Urban Outfitters Inc. is one of many retailers to have a tough time during the pandemic, having to temporarily close its stores for long periods throughout 2020. In the company’s fourth-quarter fiscal 2021 (year ended January) results, it was revealed that total revenue had fallen by 7% year-on-year and that digital operations are currently more profitable than retail operations.
Urban Outfitters currently has a Zacks Rank #3 (Hold), with the company expecting “an in-line return from the stock in the next few months”. Until the economy reopens completely, digital channels will continue to be very important and Urban Outfitters appears to be poised for success in this regard.
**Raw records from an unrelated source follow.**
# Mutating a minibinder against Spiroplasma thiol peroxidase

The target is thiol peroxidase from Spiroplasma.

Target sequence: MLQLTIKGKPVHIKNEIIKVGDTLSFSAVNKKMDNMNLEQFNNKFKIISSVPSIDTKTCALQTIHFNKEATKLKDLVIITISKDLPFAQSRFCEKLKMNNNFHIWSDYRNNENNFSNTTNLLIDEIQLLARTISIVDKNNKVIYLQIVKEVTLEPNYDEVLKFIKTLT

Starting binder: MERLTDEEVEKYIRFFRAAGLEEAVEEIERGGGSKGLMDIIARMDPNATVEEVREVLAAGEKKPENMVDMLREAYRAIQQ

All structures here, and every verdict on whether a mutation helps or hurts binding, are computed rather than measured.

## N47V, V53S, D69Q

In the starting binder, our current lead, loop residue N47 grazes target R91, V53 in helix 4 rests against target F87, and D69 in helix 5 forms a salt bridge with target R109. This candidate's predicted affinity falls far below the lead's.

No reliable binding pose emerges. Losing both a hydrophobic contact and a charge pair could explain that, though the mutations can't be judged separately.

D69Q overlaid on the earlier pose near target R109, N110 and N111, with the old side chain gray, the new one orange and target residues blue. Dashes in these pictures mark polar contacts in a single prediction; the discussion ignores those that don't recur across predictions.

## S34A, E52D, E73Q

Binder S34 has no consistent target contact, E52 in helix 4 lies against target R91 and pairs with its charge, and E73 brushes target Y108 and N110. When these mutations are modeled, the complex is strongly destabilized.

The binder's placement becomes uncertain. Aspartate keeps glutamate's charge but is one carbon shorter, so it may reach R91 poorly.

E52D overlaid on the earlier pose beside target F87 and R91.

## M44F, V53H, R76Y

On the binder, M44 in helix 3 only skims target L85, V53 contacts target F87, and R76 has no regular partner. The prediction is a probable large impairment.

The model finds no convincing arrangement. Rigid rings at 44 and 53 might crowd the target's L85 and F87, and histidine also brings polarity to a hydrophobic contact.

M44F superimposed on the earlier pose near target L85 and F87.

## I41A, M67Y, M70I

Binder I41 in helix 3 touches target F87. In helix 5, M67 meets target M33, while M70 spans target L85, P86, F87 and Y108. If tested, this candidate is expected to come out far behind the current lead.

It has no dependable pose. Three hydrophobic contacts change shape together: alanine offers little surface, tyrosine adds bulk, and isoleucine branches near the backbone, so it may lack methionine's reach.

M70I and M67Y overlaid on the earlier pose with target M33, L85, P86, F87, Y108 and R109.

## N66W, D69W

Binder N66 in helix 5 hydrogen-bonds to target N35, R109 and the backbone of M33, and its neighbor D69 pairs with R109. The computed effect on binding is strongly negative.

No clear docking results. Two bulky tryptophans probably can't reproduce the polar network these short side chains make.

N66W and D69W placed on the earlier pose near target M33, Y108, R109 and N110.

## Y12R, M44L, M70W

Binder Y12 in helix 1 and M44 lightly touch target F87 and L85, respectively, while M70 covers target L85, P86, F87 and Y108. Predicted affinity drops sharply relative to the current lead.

As customers are able to return to stores later in the year, apparel retailers have an opportunity to recover some of the market share lost to e-commerce. What’s more, based on the stock’s recovery after the 2007-08 recession, Urban Outfitters is on track to outperform the S&P 500 post-coronavirus.
Live Nation Entertainment
Live Nation Entertainment sells over 500 million tickets per year and has missed out on a lot of revenue due to the fact live events had to be put on hold due to Covid-19. Revenue for 2020 was just $1.9 billion in 2020 compared to $11.5 billion in 2019. However, with so many people keen to return to live events when it’s safe to do so, Live Nation could certainly be a stock worth watching.
Despite the fall in revenue, Live Nation actually surpassed its pre-pandemic share price high in February 2021. “Given the massive social and economic toll that the lockdown has had on the public, we believe there will be strong momentum to reopen society swiftly as soon as vaccines are readily available. And we believe outdoor activities will be the first to happen,” said Michael Rapino, Live Nation president and chief executive. He also pointed to a survey stating that 95% of fans are likely to attend a concert when restrictions are lifted.
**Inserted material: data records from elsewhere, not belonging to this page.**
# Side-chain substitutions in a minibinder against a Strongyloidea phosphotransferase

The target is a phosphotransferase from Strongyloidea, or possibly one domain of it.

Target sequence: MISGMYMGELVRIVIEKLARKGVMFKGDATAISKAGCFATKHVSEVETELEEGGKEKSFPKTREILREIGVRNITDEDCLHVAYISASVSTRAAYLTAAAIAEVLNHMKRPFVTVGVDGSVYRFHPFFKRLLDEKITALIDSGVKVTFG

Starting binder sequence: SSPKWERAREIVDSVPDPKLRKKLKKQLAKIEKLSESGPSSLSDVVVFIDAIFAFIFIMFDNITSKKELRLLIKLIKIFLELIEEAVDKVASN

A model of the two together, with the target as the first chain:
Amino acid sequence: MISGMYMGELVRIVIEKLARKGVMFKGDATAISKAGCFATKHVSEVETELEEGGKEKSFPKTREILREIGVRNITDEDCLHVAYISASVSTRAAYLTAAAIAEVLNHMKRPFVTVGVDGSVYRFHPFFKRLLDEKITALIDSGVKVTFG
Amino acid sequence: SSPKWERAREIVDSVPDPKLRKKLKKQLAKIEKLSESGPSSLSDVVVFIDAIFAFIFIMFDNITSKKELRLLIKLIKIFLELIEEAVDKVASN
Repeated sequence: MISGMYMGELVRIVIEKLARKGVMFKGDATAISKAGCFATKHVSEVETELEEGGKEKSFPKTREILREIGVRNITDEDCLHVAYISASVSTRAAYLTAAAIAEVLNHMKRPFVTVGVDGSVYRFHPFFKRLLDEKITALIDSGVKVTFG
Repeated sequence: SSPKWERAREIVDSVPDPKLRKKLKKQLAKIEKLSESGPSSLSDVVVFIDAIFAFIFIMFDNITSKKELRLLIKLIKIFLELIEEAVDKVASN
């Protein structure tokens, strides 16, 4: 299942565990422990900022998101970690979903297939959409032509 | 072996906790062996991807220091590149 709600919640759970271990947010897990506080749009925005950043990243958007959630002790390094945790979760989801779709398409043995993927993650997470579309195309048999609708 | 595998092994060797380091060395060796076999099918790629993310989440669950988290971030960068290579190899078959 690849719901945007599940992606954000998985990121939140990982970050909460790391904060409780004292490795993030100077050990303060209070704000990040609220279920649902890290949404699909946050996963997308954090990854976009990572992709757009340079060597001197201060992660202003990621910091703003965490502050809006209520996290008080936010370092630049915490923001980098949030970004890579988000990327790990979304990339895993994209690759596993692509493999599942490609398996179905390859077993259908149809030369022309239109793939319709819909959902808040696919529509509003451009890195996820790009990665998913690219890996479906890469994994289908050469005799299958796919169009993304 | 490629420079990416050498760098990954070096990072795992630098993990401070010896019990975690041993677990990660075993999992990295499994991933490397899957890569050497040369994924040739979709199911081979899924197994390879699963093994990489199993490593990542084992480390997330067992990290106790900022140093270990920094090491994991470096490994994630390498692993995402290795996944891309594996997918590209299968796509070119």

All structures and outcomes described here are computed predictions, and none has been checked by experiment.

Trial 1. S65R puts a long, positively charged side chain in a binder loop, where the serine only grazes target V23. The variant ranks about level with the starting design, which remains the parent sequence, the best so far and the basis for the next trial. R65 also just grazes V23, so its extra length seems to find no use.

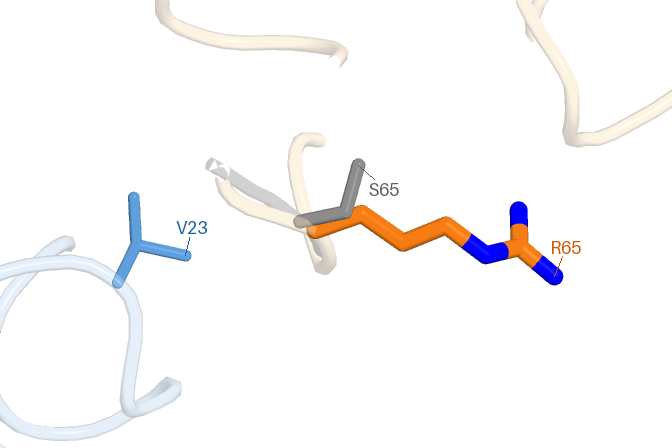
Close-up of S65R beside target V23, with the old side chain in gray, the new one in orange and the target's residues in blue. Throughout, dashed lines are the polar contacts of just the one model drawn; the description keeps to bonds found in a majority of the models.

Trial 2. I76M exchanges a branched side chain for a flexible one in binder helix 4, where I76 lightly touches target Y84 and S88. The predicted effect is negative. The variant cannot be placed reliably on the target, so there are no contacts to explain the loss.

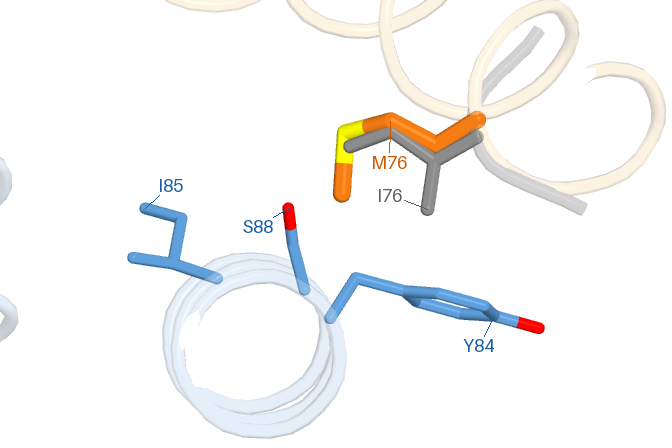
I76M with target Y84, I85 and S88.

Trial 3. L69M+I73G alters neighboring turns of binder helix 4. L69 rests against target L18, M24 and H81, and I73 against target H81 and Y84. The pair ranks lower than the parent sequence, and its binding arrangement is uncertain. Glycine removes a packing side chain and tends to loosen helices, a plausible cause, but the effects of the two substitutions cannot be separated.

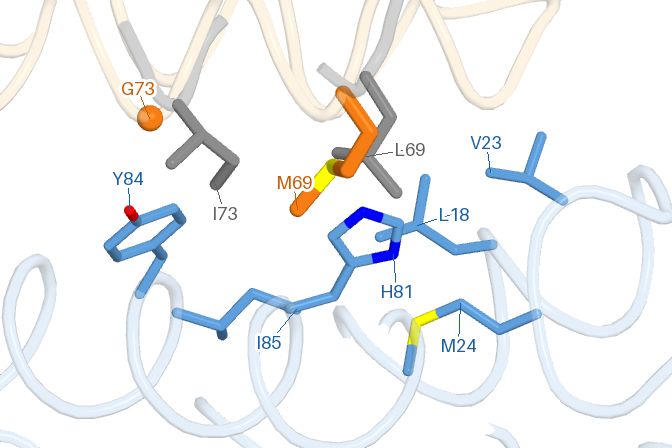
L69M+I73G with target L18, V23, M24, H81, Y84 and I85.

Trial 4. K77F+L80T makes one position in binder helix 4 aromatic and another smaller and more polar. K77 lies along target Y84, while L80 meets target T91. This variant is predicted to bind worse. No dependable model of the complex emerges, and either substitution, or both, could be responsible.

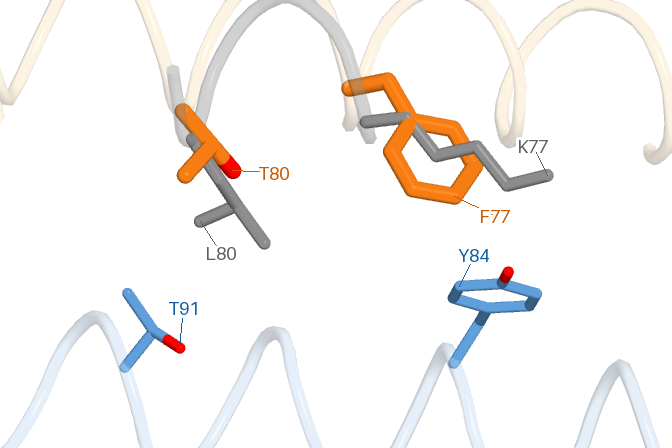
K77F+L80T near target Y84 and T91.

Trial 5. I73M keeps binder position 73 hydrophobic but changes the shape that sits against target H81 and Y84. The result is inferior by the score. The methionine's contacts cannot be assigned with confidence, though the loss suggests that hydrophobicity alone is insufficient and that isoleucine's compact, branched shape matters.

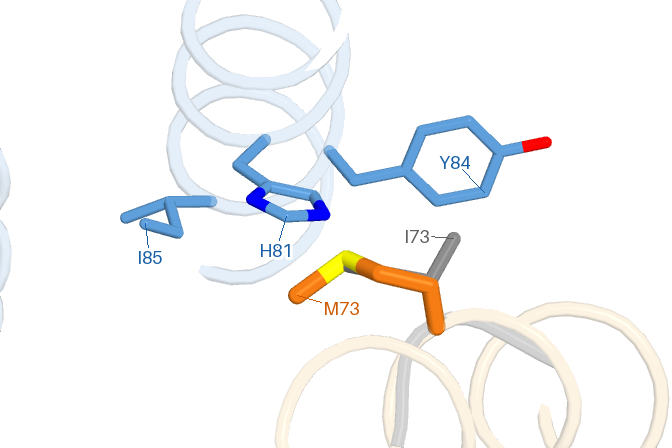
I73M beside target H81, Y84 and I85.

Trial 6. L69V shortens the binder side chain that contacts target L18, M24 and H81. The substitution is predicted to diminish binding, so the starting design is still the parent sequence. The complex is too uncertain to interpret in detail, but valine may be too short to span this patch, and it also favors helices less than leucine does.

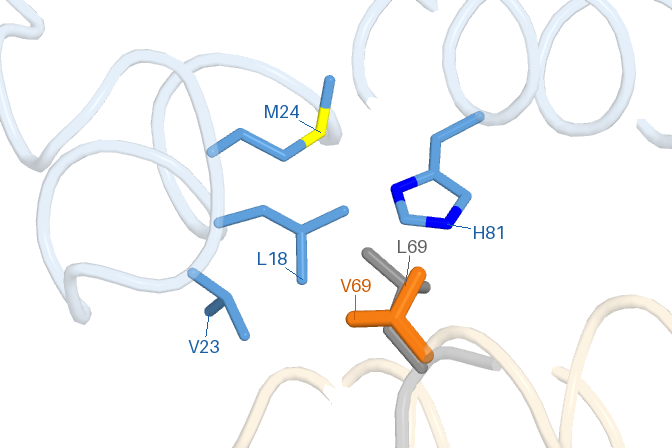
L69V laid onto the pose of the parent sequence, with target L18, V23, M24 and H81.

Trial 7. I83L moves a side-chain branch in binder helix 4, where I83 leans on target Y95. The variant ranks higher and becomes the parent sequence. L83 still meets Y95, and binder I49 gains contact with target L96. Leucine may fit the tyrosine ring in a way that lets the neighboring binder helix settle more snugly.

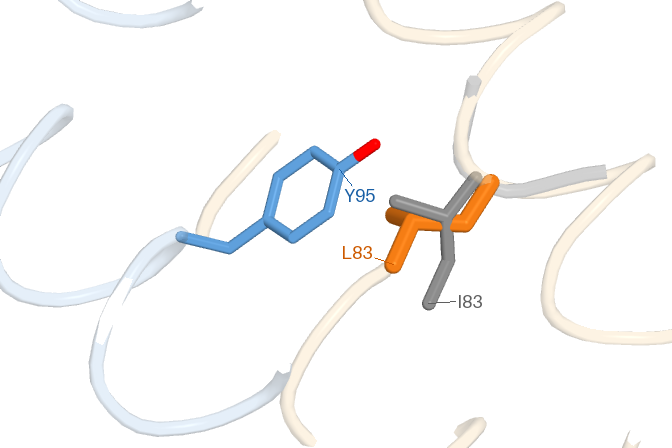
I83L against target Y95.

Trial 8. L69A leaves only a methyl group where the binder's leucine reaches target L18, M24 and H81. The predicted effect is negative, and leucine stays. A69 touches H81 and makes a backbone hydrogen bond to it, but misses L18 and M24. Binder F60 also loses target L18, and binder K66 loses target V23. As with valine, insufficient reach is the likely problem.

While plenty of investors believe that this demand means a surge in revenue and profit is inevitable, there are some that have doubts and have downgraded their Live Nation outlook.
InterContinental Hotels Group Plc
The travel and tourism industry has had a lot to contend with throughout the pandemic thanks to the huge restrictions on international travel. However, the vaccine rollout has left plenty of people feeling optimistic that holidays abroad will be back on the agenda soon, and InterContinental Hotels Group Plc has already managed to recoup all its Covid-19 losses.
Morgan Stanley recently raised price targets for InterContinental in line with the perceived pent-up demand for travel, while some investors have also identified it as one of the FTSE 100 growth stocks to watch — albeit a high-risk one. However, InterContinental group chief executive, Keith Barr, believes that recovery is hard to forecast because it is “totally related to vaccines”. Talking to the Financial Times, he also claimed that fears over permanent damage to business travel were “highly exaggerated”, but didn’t anticipate that part of the market to recover for several years. Potential investors will have to weigh up these factors before considering InterContinental shares.